Yapılan yargılama, toplanan deliller ve alınan bilirkişi raporu da değerlendirildiğinde davacının davalıdan 42.926,39 TL alacaklı olduğu ve taleple bağlı kalınarak takip tarihinden itibaren yasal faiz talep edebileceği kanaatiyle açılan davanın kısmen kabulüne, alacak faturaya dayalı olduğundan %20 icra inkar tazminatının davalıdan alınarak davacıya verilmesine karar vermek gerekmiş ve aşağıdaki şekilde hüküm kurulmuştur.

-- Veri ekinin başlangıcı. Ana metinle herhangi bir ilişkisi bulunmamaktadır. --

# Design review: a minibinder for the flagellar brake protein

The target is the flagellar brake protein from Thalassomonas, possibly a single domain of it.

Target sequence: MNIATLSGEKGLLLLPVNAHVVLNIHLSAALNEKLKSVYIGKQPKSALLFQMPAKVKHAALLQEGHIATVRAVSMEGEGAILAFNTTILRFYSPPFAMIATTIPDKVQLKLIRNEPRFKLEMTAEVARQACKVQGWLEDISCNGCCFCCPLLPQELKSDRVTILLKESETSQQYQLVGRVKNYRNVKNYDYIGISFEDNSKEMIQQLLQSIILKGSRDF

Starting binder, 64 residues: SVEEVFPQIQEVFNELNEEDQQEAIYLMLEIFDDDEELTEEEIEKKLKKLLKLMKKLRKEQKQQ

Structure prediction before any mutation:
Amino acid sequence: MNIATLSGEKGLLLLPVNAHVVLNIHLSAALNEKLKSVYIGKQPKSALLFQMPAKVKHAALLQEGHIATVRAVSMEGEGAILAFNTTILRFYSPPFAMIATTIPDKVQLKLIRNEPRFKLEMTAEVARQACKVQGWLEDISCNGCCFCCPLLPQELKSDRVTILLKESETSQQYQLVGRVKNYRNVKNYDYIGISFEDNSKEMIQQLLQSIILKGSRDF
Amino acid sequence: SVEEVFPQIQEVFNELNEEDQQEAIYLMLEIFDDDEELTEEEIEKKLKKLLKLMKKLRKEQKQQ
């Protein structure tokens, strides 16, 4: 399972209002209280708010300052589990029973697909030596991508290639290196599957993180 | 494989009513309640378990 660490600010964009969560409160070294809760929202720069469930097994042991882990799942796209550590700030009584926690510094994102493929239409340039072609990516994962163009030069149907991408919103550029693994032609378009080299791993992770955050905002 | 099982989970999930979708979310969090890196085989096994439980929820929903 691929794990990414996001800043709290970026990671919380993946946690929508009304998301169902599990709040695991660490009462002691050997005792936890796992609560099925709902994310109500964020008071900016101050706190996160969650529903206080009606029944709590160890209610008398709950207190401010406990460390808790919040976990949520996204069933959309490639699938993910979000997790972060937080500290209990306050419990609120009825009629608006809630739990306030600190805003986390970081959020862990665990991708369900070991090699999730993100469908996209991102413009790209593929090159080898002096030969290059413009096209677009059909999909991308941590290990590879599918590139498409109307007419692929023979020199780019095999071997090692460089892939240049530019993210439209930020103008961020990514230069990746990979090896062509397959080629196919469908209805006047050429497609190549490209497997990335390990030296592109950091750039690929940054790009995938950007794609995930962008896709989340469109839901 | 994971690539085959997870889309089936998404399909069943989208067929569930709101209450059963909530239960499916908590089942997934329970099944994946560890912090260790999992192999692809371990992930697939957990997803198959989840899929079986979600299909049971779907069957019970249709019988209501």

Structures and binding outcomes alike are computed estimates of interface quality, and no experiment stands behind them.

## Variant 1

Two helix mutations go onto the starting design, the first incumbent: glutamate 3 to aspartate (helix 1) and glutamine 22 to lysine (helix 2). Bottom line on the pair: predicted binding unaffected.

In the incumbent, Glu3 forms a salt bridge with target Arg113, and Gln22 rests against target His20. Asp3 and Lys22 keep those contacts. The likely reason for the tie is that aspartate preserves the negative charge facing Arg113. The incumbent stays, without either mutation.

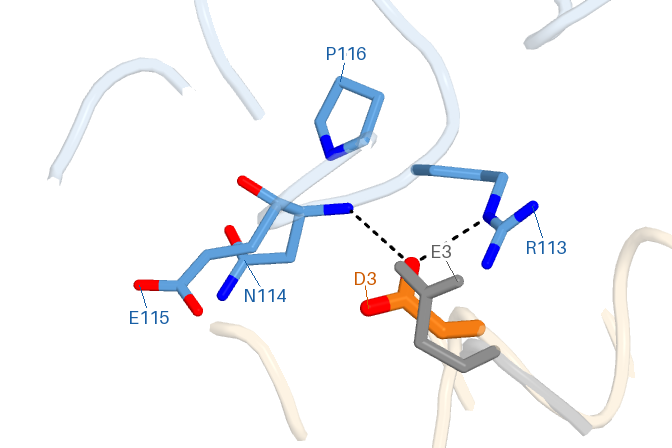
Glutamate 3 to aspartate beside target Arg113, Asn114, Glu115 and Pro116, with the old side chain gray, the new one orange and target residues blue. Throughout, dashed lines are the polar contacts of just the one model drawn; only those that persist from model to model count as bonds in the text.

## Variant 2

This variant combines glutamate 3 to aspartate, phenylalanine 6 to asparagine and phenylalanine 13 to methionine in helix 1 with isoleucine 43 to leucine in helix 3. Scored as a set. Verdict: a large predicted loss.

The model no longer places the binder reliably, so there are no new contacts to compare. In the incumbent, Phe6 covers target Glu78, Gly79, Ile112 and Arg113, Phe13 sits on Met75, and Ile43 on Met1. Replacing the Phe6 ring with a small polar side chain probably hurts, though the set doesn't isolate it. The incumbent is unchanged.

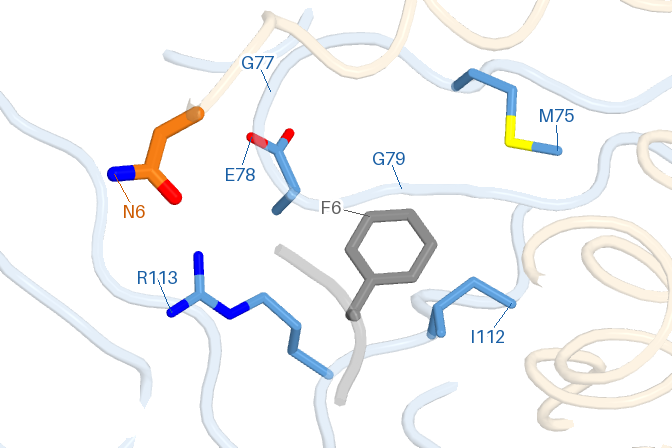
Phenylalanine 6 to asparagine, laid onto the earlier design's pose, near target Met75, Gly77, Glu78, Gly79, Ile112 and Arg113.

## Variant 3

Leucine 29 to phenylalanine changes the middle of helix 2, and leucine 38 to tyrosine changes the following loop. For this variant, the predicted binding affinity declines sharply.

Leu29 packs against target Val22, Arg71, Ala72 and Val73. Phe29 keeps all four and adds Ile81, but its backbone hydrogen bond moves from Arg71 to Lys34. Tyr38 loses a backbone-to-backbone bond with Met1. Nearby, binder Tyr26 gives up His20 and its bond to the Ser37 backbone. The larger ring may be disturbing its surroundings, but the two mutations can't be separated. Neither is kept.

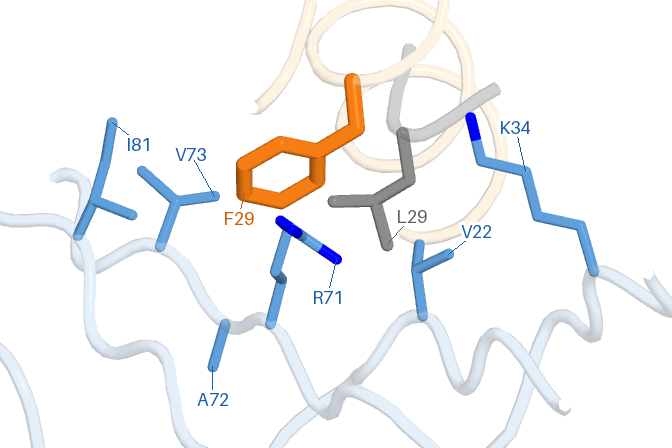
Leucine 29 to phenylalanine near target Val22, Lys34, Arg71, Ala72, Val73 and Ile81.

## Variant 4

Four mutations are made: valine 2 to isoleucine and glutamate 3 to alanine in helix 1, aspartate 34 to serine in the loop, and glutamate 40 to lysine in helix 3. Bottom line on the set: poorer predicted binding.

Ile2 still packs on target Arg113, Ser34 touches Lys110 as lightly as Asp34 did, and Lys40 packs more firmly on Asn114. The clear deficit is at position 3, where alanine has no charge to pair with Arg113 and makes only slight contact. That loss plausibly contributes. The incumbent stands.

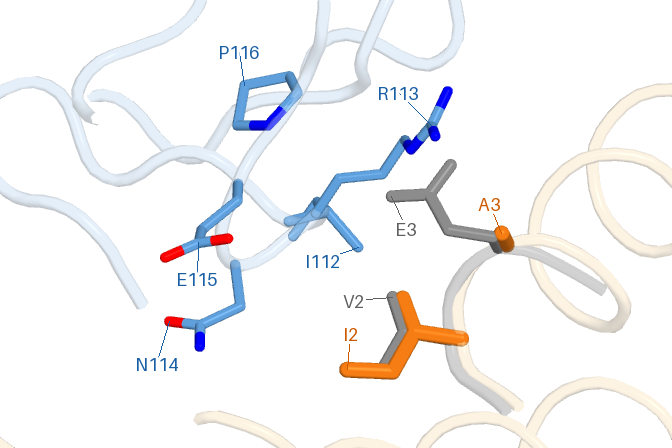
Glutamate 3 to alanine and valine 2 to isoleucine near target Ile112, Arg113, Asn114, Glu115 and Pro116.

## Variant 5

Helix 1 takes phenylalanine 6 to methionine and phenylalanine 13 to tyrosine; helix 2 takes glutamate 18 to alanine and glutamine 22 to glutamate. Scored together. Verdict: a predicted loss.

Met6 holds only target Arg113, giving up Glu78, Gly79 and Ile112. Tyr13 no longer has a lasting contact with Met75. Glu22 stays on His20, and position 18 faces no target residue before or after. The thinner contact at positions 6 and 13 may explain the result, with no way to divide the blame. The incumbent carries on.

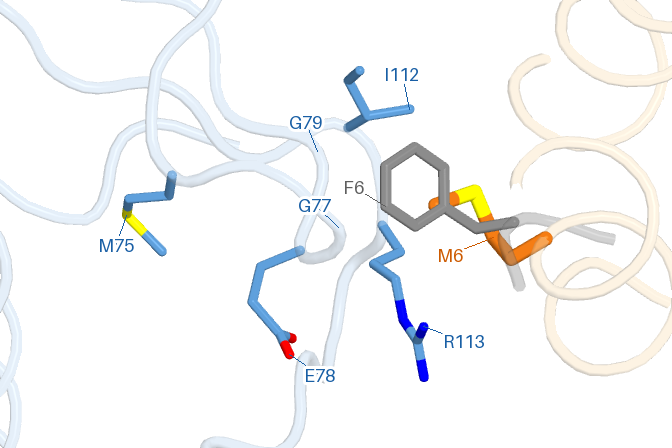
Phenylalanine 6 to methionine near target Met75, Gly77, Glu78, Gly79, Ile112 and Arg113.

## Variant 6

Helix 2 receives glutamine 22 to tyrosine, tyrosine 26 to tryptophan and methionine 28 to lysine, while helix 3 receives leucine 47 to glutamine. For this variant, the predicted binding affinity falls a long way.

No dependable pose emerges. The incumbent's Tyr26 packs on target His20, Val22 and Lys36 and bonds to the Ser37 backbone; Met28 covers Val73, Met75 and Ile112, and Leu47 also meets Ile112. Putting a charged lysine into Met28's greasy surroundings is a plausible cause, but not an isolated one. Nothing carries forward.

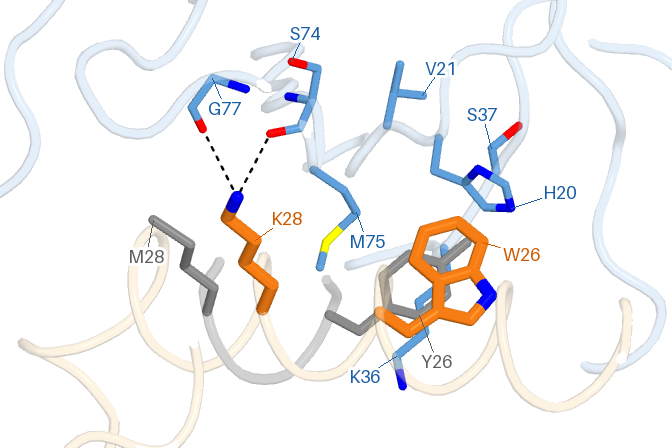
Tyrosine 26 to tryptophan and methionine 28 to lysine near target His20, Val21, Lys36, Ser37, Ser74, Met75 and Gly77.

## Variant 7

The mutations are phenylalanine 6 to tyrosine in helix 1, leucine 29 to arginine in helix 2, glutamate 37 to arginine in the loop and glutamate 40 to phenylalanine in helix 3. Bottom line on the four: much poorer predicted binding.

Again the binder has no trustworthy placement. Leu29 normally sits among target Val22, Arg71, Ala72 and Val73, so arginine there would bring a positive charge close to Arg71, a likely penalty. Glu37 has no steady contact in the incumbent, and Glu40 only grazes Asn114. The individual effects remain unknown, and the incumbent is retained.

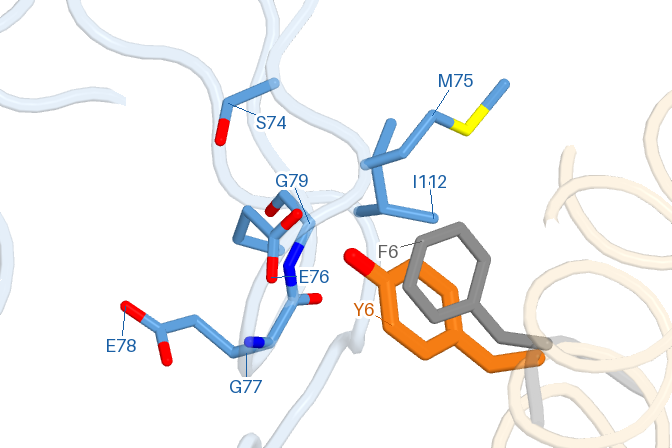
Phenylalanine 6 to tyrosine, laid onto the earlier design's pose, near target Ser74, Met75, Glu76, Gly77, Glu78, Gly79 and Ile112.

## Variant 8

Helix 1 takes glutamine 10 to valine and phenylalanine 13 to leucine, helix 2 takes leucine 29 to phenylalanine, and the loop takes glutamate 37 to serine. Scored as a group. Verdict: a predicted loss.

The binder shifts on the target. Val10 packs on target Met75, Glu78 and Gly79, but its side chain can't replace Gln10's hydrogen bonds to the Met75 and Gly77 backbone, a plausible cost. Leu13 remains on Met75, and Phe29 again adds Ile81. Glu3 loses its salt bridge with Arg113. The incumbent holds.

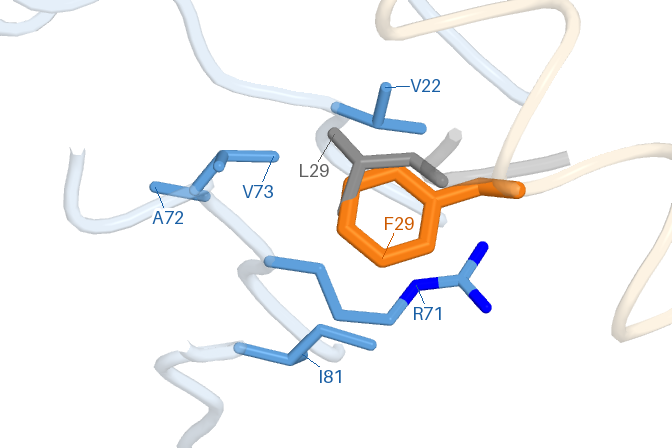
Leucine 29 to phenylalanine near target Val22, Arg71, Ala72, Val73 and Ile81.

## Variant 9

HÜKÜM : Gerekçesi yukarıda ayrıntılı olarak açıklandığı üzere;
1-Davanın KISMEN KABULÜNE, KISMEN REDDİNE,
Davalı takip borçlusunun —- İcra Müdürlüğü’nün — Esas sayılı takip dosyasına yapmış olduğu itirazın kısmen iptali ile asıl alacak 42.926,59 TL üzerinden takibin devamına, fazlaya ilişkin işlemiş faiz isteminin reddine, asıl alacağa takip tarihinden itibaren % 9,00 yasal faiz uygulanmasına,
2-Kabul edilen 42.926,59 TL asıl alacağın % 20’si oranında 8.585,32 TL icra inkar tazminatının davalıdan alınarak davacıya verilmesine,
3-Harçlar Kanunu uyarınca alınması gerekli 2.932,31 TL karar ve ilam harcının peşin alınan 499,50 TL harçtan mahsubu ile bakiye 2.432,81 TL harcın davalıdan alınarak hazineye irat kaydına,
4-Davacı kendisini vekille temsil ettirdiğinden karar tarihinde yürürlükte bulunan AAÜT uyarınca hesaplanan 9.200,00 TL vekalet ücretinin davalıdan alınarak davacıya verilmesine,
5-Davalı kendisini vekille temsil ettirdiğinden karar tarihinde yürürlükte bulunan AAÜT uyarınca hesaplanan 86,84 TL vekalet ücretinin davacıdan alınarak davalıya verilmesine,
6-Davacı tarafından yapılan 80,70 TL başvuru harcı, 499,50 TL peşin harç, 11,50 vekalet harcı olmak üzere toplam 591,70 TL harcın kabul red oranı dikkate alınarak 585,78 TL lik kısmının davalıdan alınarak davacıya verilmesine,
7-Davacı tarafından yapılan tebligat, bilirkişi, posta ve diğer masraflar olmak üzere toplam 2.067,00 TL yargılama giderinin kabul red oranı dikkate alınarak 2.046,33 TL lik kısmının davalıdan alınarak davacıya verilmesine, bakiye yargılama giderinin ise davacı üzerinden bırakılmasına,
8-6325 Sayılı Yasa’ nın 18/A maddesinin 11 ve 13. Fıkraları uyarınca zorunlu arabuluculuk nedeniyle arabulucuya hazine tarafından ödenen 1.560,00 TL’ nin davanın kısmen kabul kısmen ret oranına göre hesap edilen 1.544,40 TL’sinin davalıdan alınarak, 15,60 TL’ sinin davacıdan tahsili ile hazineye irat kaydına,
9-Karar kesinleştiğinde ve talep halinde HMK Gider Avansı Tarifesinin 5. maddesi uyarınca artan gider avansının yatıran tarafa iadesine,Dair, davacı vekilininin yüzüne karşı, davalı vekilinin yokluğunda verilen gerekçeli kararın tebliğinden itibaren 2 hafta içerisinde mahkememize veya mahkememize gönderilmek üzere bulunulan yer yada başka bir yer Asliye Ticaret Mahkemesine verilecek bir dilekçe ile başvurmak ve istinaf harç ve masraflarını karşılamak koşulu ile –Bölge Adliye Mahkemesi’ne istinaf yolunun açık olduğu, istinaf dilekçesinde istinaf edilen hususlar ile nedenlerinin belirtilmesinin gerektiği, süresi içerisinde kararın istinaf edilmemesi halinde hükmün kesinleşeceği ve infaz edilebileceği açıklanmak suretiyle verilen karar açıkça okunup usulen anlatıldı.